Experts say qualified privilege legislation for doctors should be reviewed.

Since 1992, qualified privilege legislation has allowed Australian health professionals to participate in the peer review of clinical cases.

Patient health-related datasets are protected by national and state-based privacy laws that safeguard identified patient information, but these data may be accessed by third parties in accordance with the law - by statutory bodies such as the Australian Health Practitioner Regulatory Agency, or by jurisdictional health complaints commissions, and in medico-legal proceedings.

“In Australia, the Royal Australasian College of Physicians Professional Qualities Reflection is currently covered by qualified privilege and offers reassurance that Australian physician trainees’ personal reflections that may contain identified patient information are not accessible for disclosure by third parties,” writes a team led by Associate Professor Susannah Ahern, writing for the Medical Journal of Australia.

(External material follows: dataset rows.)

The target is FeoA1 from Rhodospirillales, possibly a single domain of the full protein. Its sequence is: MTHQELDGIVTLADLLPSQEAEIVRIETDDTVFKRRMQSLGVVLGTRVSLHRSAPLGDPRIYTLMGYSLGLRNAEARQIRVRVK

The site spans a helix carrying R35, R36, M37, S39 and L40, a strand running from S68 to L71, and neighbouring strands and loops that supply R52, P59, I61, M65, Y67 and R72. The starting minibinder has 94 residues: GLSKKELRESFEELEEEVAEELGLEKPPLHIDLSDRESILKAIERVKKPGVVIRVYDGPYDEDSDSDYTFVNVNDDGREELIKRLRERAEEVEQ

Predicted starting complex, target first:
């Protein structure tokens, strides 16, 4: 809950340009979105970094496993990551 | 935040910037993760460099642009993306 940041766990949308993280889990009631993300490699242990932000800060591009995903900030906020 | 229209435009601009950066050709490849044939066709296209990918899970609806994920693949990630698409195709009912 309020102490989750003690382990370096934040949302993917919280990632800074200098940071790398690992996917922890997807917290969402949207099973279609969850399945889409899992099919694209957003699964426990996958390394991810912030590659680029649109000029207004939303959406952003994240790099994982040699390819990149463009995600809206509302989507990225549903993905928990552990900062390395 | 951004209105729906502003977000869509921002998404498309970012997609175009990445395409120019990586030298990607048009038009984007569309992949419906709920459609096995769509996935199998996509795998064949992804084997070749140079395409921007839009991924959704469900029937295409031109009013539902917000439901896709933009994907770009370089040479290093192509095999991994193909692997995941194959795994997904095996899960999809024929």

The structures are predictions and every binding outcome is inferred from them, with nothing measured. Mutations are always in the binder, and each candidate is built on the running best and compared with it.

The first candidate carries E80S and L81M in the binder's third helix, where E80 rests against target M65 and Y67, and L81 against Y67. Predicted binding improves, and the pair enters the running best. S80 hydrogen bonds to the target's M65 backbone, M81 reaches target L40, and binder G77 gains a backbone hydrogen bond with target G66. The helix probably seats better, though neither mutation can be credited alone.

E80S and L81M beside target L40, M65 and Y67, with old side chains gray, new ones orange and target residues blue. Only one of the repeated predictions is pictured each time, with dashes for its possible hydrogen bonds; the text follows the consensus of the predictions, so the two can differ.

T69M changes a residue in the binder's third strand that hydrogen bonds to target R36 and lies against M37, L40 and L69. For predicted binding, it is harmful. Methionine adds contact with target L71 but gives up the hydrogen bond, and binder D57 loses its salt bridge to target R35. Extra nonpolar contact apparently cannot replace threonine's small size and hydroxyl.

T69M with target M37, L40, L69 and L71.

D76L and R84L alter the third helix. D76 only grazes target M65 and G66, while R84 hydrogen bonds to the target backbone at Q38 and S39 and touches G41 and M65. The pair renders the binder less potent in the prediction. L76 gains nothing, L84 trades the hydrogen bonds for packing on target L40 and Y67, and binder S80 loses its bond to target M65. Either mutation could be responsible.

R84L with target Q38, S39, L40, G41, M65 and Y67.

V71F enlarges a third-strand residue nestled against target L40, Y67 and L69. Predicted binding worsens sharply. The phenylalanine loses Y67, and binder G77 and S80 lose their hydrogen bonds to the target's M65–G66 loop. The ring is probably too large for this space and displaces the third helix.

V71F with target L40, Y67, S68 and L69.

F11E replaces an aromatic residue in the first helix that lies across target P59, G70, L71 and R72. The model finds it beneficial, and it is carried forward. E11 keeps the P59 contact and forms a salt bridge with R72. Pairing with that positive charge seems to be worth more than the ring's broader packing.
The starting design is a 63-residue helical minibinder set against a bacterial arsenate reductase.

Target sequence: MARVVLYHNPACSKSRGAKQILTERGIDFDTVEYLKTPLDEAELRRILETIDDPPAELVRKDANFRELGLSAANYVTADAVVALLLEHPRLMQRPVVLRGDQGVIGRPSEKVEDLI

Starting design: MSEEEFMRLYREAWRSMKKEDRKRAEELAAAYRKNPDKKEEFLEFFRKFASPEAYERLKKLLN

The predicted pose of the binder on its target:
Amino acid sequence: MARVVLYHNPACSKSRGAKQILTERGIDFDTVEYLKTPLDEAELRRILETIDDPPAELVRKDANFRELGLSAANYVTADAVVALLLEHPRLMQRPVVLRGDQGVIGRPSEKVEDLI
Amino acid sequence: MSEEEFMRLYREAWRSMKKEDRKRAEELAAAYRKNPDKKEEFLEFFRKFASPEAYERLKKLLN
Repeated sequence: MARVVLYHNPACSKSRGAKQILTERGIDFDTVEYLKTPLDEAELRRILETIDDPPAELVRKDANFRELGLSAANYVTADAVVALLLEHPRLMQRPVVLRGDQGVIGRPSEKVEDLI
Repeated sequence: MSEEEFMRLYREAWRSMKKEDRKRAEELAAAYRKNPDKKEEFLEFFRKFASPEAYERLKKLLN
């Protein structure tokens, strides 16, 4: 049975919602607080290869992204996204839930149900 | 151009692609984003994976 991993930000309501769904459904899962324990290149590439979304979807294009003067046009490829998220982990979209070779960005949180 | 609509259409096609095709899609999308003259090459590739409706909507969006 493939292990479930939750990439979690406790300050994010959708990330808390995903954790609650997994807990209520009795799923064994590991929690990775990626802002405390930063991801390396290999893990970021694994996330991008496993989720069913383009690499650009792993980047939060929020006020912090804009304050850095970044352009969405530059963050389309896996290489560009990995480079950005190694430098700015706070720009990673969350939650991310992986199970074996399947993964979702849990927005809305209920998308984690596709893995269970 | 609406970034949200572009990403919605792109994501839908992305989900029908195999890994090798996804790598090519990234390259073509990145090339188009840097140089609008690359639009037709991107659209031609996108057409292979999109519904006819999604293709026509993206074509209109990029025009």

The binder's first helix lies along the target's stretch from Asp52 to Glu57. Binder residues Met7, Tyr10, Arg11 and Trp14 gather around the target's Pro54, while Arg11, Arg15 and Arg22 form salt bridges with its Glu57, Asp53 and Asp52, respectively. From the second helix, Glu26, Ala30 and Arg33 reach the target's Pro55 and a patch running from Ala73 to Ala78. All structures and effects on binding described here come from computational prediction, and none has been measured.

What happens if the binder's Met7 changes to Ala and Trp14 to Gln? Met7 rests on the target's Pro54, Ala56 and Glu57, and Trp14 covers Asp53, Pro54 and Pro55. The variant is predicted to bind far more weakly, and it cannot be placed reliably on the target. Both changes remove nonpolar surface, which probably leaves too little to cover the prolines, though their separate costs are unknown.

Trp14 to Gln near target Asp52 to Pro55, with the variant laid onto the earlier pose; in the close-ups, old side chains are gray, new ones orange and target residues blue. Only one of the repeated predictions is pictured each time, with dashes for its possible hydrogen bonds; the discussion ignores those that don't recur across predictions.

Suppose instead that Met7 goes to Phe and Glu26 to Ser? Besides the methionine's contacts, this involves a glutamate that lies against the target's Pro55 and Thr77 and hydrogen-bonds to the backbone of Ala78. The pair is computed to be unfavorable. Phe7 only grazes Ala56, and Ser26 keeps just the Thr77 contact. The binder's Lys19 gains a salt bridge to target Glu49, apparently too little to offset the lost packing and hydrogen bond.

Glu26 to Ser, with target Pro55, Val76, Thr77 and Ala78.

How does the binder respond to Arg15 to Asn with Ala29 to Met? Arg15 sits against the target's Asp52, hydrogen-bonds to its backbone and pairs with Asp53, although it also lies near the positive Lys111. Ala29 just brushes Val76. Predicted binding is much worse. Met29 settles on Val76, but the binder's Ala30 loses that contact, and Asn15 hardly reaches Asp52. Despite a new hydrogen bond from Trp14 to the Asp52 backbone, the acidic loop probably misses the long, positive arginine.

“Nevertheless, case law in Australia … allows confidentiality (as a matter of common law), alongside privacy (the overarching Privacy Act 1988 and state, territory or other information privacy statutes) to be overridden in the public interest,” they said.

“The role of qualified privilege at all levels warrants review, particularly for national qualified assurance and improvement activities.

“In particular, there should be an opportunity to consider whether the bodies that auspice large qualified improvement activities should have the ability to report or disclose information relating to clinician performance of substantial concern.

“The roles of various bodies in such a reporting process need to be determined.

“Ensuring an appropriate balance between these potentially competing professional and public interests through the further development and consideration of such models is critical and in the best interests of the medical profession and the broader community,” they concluded.